▶ BRIEF: The full listing, reproduced exactly, is what the response must contain.

--- EXTRACTED MATERIAL Enclosed Below ---

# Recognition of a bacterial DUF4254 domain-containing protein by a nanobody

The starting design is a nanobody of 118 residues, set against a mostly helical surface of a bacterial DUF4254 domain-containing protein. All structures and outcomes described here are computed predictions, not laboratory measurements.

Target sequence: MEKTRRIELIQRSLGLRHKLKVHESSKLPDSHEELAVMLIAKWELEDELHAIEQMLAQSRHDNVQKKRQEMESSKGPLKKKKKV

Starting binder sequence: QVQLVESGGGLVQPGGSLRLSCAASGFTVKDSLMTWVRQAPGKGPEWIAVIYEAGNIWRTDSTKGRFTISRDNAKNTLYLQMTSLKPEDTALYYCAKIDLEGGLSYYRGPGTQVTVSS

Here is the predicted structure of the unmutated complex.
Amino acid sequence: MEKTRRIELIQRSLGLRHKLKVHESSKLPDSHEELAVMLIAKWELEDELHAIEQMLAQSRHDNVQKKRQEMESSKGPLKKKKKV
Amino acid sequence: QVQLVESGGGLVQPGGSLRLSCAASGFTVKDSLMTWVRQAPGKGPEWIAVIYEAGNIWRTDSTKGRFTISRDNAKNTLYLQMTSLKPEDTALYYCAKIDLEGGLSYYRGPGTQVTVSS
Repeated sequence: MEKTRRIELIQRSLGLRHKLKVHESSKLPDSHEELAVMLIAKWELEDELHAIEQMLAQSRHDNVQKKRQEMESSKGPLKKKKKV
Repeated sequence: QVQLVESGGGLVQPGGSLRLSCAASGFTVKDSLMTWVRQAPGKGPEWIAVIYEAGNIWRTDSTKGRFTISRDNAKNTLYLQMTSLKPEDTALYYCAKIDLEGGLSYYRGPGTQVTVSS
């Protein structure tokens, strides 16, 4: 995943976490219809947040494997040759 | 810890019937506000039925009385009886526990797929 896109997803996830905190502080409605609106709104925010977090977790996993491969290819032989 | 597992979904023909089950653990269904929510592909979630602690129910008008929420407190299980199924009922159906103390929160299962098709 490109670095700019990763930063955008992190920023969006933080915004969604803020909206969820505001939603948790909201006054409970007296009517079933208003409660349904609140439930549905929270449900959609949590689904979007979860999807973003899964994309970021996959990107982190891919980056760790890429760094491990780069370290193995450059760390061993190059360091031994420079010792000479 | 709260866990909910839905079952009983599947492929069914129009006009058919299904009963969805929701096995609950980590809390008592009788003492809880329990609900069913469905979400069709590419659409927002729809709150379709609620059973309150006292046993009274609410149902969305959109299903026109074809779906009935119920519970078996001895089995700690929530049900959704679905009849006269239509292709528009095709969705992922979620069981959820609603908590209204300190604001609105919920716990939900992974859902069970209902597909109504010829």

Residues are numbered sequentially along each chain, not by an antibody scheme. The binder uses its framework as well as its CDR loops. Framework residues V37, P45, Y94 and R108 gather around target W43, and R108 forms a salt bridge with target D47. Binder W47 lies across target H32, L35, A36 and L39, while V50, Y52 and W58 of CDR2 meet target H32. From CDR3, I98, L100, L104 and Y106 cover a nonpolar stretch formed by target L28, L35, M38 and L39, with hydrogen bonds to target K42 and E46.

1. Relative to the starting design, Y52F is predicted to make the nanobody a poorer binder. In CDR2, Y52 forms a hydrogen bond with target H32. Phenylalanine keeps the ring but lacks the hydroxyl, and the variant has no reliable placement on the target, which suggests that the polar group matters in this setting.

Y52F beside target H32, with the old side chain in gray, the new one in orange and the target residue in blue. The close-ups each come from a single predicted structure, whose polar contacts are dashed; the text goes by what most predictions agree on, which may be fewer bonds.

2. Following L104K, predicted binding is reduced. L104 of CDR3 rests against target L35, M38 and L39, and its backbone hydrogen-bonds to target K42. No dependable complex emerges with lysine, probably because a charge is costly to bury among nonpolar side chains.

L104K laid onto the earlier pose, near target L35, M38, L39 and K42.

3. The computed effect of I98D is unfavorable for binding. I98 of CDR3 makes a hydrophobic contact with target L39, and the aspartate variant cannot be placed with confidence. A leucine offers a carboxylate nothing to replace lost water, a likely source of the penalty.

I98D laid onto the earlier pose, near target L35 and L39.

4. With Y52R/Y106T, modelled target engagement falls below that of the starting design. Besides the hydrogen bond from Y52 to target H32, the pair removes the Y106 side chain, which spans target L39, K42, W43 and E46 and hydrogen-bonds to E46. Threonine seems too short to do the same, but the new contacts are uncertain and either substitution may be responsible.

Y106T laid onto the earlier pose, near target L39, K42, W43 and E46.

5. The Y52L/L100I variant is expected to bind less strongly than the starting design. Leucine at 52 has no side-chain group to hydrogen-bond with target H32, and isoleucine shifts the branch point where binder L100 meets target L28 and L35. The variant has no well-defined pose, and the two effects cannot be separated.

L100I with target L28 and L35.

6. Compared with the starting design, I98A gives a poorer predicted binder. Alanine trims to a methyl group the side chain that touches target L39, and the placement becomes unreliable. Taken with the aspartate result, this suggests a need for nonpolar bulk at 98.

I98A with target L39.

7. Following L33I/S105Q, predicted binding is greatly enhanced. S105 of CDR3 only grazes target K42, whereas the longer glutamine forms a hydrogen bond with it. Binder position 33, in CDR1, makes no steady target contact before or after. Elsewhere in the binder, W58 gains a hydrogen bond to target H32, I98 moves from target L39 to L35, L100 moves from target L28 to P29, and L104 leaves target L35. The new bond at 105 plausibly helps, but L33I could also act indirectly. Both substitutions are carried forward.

--- End of Enclosed EXTRACTED MATERIAL ---

▶ OUTPUT OF THE EXERCISE:
# Recognition of a bacterial DUF4254 domain-containing protein by a nanobody

The starting design is a nanobody of 118 residues, set against a mostly helical surface of a bacterial DUF4254 domain-containing protein. All structures and outcomes described here are computed predictions, not laboratory measurements.

Target sequence: MEKTRRIELIQRSLGLRHKLKVHESSKLPDSHEELAVMLIAKWELEDELHAIEQMLAQSRHDNVQKKRQEMESSKGPLKKKKKV

Starting binder sequence: QVQLVESGGGLVQPGGSLRLSCAASGFTVKDSLMTWVRQAPGKGPEWIAVIYEAGNIWRTDSTKGRFTISRDNAKNTLYLQMTSLKPEDTALYYCAKIDLEGGLSYYRGPGTQVTVSS

Here is the predicted structure of the unmutated complex.
Amino acid sequence: MEKTRRIELIQRSLGLRHKLKVHESSKLPDSHEELAVMLIAKWELEDELHAIEQMLAQSRHDNVQKKRQEMESSKGPLKKKKKV
Amino acid sequence: QVQLVESGGGLVQPGGSLRLSCAASGFTVKDSLMTWVRQAPGKGPEWIAVIYEAGNIWRTDSTKGRFTISRDNAKNTLYLQMTSLKPEDTALYYCAKIDLEGGLSYYRGPGTQVTVSS
Repeated sequence: MEKTRRIELIQRSLGLRHKLKVHESSKLPDSHEELAVMLIAKWELEDELHAIEQMLAQSRHDNVQKKRQEMESSKGPLKKKKKV
Repeated sequence: QVQLVESGGGLVQPGGSLRLSCAASGFTVKDSLMTWVRQAPGKGPEWIAVIYEAGNIWRTDSTKGRFTISRDNAKNTLYLQMTSLKPEDTALYYCAKIDLEGGLSYYRGPGTQVTVSS
């Protein structure tokens, strides 16, 4: 995943976490219809947040494997040759 | 810890019937506000039925009385009886526990797929 896109997803996830905190502080409605609106709104925010977090977790996993491969290819032989 | 597992979904023909089950653990269904929510592909979630602690129910008008929420407190299980199924009922159906103390929160299962098709 490109670095700019990763930063955008992190920023969006933080915004969604803020909206969820505001939603948790909201006054409970007296009517079933208003409660349904609140439930549905929270449900959609949590689904979007979860999807973003899964994309970021996959990107982190891919980056760790890429760094491990780069370290193995450059760390061993190059360091031994420079010792000479 | 709260866990909910839905079952009983599947492929069914129009006009058919299904009963969805929701096995609950980590809390008592009788003492809880329990609900069913469905979400069709590419659409927002729809709150379709609620059973309150006292046993009274609410149902969305959109299903026109074809779906009935119920519970078996001895089995700690929530049900959704679905009849006269239509292709528009095709969705992922979620069981959820609603908590209204300190604001609105919920716990939900992974859902069970209902597909109504010829």

Residues are numbered sequentially along each chain, not by an antibody scheme. The binder uses its framework as well as its CDR loops. Framework residues V37, P45, Y94 and R108 gather around target W43, and R108 forms a salt bridge with target D47. Binder W47 lies across target H32, L35, A36 and L39, while V50, Y52 and W58 of CDR2 meet target H32. From CDR3, I98, L100, L104 and Y106 cover a nonpolar stretch formed by target L28, L35, M38 and L39, with hydrogen bonds to target K42 and E46.

1. Relative to the starting design, Y52F is predicted to make the nanobody a poorer binder. In CDR2, Y52 forms a hydrogen bond with target H32. Phenylalanine keeps the ring but lacks the hydroxyl, and the variant has no reliable placement on the target, which suggests that the polar group matters in this setting.

Y52F beside target H32, with the old side chain in gray, the new one in orange and the target residue in blue. The close-ups each come from a single predicted structure, whose polar contacts are dashed; the text goes by what most predictions agree on, which may be fewer bonds.

2. Following L104K, predicted binding is reduced. L104 of CDR3 rests against target L35, M38 and L39, and its backbone hydrogen-bonds to target K42. No dependable complex emerges with lysine, probably because a charge is costly to bury among nonpolar side chains.

L104K laid onto the earlier pose, near target L35, M38, L39 and K42.

3. The computed effect of I98D is unfavorable for binding. I98 of CDR3 makes a hydrophobic contact with target L39, and the aspartate variant cannot be placed with confidence. A leucine offers a carboxylate nothing to replace lost water, a likely source of the penalty.

I98D laid onto the earlier pose, near target L35 and L39.

4. With Y52R/Y106T, modelled target engagement falls below that of the starting design. Besides the hydrogen bond from Y52 to target H32, the pair removes the Y106 side chain, which spans target L39, K42, W43 and E46 and hydrogen-bonds to E46. Threonine seems too short to do the same, but the new contacts are uncertain and either substitution may be responsible.

Y106T laid onto the earlier pose, near target L39, K42, W43 and E46.

5. The Y52L/L100I variant is expected to bind less strongly than the starting design. Leucine at 52 has no side-chain group to hydrogen-bond with target H32, and isoleucine shifts the branch point where binder L100 meets target L28 and L35. The variant has no well-defined pose, and the two effects cannot be separated.

L100I with target L28 and L35.

6. Compared with the starting design, I98A gives a poorer predicted binder. Alanine trims to a methyl group the side chain that touches target L39, and the placement becomes unreliable. Taken with the aspartate result, this suggests a need for nonpolar bulk at 98.

I98A with target L39.

7. Following L33I/S105Q, predicted binding is greatly enhanced. S105 of CDR3 only grazes target K42, whereas the longer glutamine forms a hydrogen bond with it. Binder position 33, in CDR1, makes no steady target contact before or after. Elsewhere in the binder, W58 gains a hydrogen bond to target H32, I98 moves from target L39 to L35, L100 moves from target L28 to P29, and L104 leaves target L35. The new bond at 105 plausibly helps, but L33I could also act indirectly. Both substitutions are carried forward.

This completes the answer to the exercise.